What happens, then, if the provider of the technology stack suddenly decides to change policies about inventory access, data ownership or privacy, or suddenly raises prices or fails to disclose the hidden costs? Marketers are in too deep to just switch solutions. In effect, they’ve lost control of their campaigns.
This scenario has happened to many marketers. For instance, Google’s decision to remove YouTube inventory from outside ad exchanges impacted thousands of marketers – many of whom may have chosen a specific network because it offered YouTube pre-roll. Google’s elimination of data-management platform tags was also an unexpected blow. Changes in algorithms, tagging regulations or ad specs may seem minor to a platform provider, but to marketers the impact is stressful, time-consuming and often expensive. Yet as our industry matures and consolidates, experiences like this seem to be a common occurrence for marketers.
How are marketers meant to handle these challenges? What do they do next when they’ve suddenly lost access to ad inventory, but are still beholden to the partner they’ve chosen? For marketers with their budgets invested in one type of video solution and thousands of iterations of data-driven advertising creatives, simply “moving” the ads to another platform isn’t as easy as it sounds. More often than not, marketers won’t even have the technical expertise to make such a move.
They need access to unbiased knowledge that can help guide the way and help them understand the ecosystem – not some technological ninja or matchmaker. They need solutions that bridge the walled gardens with a focus on building successful campaigns.
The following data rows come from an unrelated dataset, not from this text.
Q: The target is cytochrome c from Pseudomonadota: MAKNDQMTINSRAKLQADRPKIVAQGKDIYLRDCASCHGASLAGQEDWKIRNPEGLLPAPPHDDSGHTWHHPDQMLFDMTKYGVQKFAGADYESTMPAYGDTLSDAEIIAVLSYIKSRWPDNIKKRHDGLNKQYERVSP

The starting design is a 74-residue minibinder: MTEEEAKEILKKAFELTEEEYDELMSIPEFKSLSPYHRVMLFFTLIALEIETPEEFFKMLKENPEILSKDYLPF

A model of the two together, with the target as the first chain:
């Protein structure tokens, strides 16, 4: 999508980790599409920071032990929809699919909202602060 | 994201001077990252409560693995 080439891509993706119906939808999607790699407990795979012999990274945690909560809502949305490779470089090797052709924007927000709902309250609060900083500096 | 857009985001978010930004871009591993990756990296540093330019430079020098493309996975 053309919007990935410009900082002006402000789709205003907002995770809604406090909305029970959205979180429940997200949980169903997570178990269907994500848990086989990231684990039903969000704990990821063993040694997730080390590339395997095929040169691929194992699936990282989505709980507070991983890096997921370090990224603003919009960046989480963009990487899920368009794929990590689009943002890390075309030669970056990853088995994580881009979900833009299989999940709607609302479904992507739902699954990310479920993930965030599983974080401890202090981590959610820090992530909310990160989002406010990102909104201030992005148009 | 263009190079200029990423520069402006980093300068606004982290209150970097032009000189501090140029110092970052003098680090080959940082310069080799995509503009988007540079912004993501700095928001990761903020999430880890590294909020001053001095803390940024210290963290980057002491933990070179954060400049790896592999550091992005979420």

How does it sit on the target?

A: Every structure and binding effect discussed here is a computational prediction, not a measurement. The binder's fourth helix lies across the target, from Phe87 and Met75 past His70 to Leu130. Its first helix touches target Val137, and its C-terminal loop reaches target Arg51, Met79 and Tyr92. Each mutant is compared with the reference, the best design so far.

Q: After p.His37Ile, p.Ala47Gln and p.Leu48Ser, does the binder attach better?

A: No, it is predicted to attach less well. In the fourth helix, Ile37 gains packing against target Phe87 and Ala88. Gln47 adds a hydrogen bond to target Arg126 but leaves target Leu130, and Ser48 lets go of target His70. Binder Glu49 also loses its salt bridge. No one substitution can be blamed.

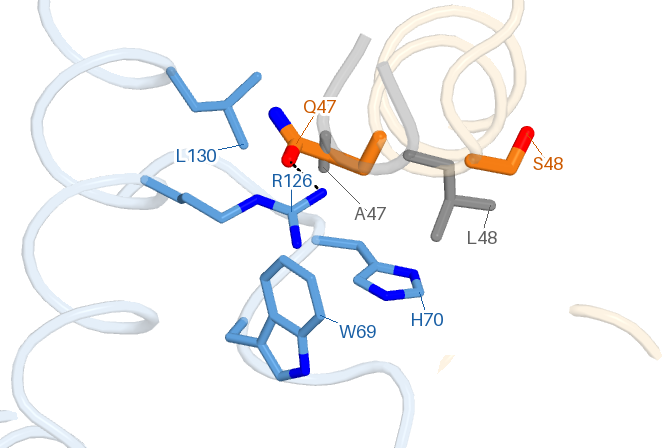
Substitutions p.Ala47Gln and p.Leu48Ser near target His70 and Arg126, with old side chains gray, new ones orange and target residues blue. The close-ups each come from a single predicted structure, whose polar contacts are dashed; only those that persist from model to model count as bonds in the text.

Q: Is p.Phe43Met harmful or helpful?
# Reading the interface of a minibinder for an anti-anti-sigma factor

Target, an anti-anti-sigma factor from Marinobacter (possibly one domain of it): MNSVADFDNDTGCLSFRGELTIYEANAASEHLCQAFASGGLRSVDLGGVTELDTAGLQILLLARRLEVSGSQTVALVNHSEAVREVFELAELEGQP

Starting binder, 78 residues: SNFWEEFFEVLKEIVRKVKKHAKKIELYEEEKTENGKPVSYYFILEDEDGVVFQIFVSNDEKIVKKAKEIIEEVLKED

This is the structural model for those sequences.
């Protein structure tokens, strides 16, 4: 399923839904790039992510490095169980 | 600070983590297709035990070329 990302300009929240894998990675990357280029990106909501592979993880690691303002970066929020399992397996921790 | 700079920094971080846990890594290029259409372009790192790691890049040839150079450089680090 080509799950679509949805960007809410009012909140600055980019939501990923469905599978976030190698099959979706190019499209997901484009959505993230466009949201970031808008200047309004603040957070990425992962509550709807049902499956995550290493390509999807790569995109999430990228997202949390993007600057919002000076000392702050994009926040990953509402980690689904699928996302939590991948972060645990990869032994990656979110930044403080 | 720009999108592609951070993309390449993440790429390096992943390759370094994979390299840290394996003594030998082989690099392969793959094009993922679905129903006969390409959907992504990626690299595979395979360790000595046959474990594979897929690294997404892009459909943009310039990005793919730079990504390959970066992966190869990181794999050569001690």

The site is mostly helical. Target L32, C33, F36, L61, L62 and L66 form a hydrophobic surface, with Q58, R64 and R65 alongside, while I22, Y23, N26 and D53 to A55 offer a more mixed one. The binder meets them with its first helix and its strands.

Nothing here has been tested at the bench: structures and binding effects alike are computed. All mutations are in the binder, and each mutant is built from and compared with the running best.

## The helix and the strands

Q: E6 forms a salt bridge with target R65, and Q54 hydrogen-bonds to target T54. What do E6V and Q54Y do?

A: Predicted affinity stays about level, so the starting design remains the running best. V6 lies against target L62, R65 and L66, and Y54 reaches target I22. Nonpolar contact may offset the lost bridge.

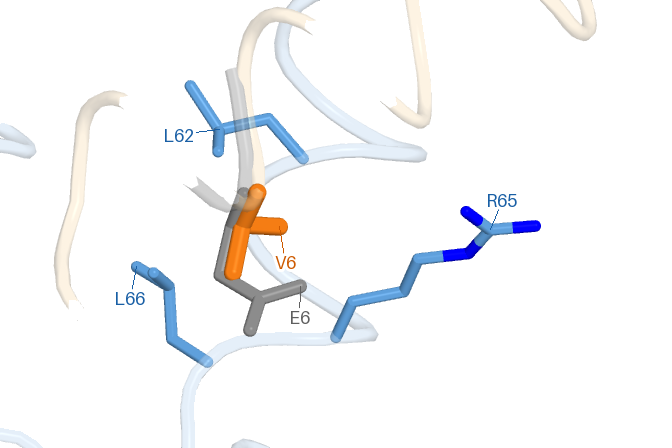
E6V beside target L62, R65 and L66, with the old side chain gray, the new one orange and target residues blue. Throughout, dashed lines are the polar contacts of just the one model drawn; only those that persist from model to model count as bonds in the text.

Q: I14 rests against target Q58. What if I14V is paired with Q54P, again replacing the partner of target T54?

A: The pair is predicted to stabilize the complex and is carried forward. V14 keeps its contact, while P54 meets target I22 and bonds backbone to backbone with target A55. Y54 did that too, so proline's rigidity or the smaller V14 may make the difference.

Salesforce is a good example. Salesforce doesn’t prevent marketers from working with Marketo or Hubspot, despite the fact that it owns Pardot. Salesforce will integrate neatly with Constant Contact or MailChimp and allow marketers to bring in any solution they like, providing an unbiased, foundational platform that is open to integration with any quality partner.
The walled gardens are the fly in the ointment, since they tend not to play nicely with systems they don’t own. That’s indicative of the problem the whole industry faces, though. Those big platform players, the keepers of the gardens, are so focused on their own interests that they have driven the industry to become platform-centric. The advertising and marketing technology industries are looking out for themselves, not focused on marketers and target customers.
As a result, marketers are forced to make sacrifices every single day. They have to choose a specific partner because that’s the partner that integrates better. They lose visibility into campaign results because dominant players change the rules or they have to set up a second or third reporting interface because some partners won’t play nicely with the marketer’s existing solution. This cuts into a marketing team’s time and productivity, and ultimately impacts its results and the end-user experience. This needs to be fixed.
It’s time for marketers to take center stage. When they do, the industry will thrive, grow and evolve in a way that’s good for everyone in the ecosystem. Until then, marketers will continue to struggle as they fight to keep control.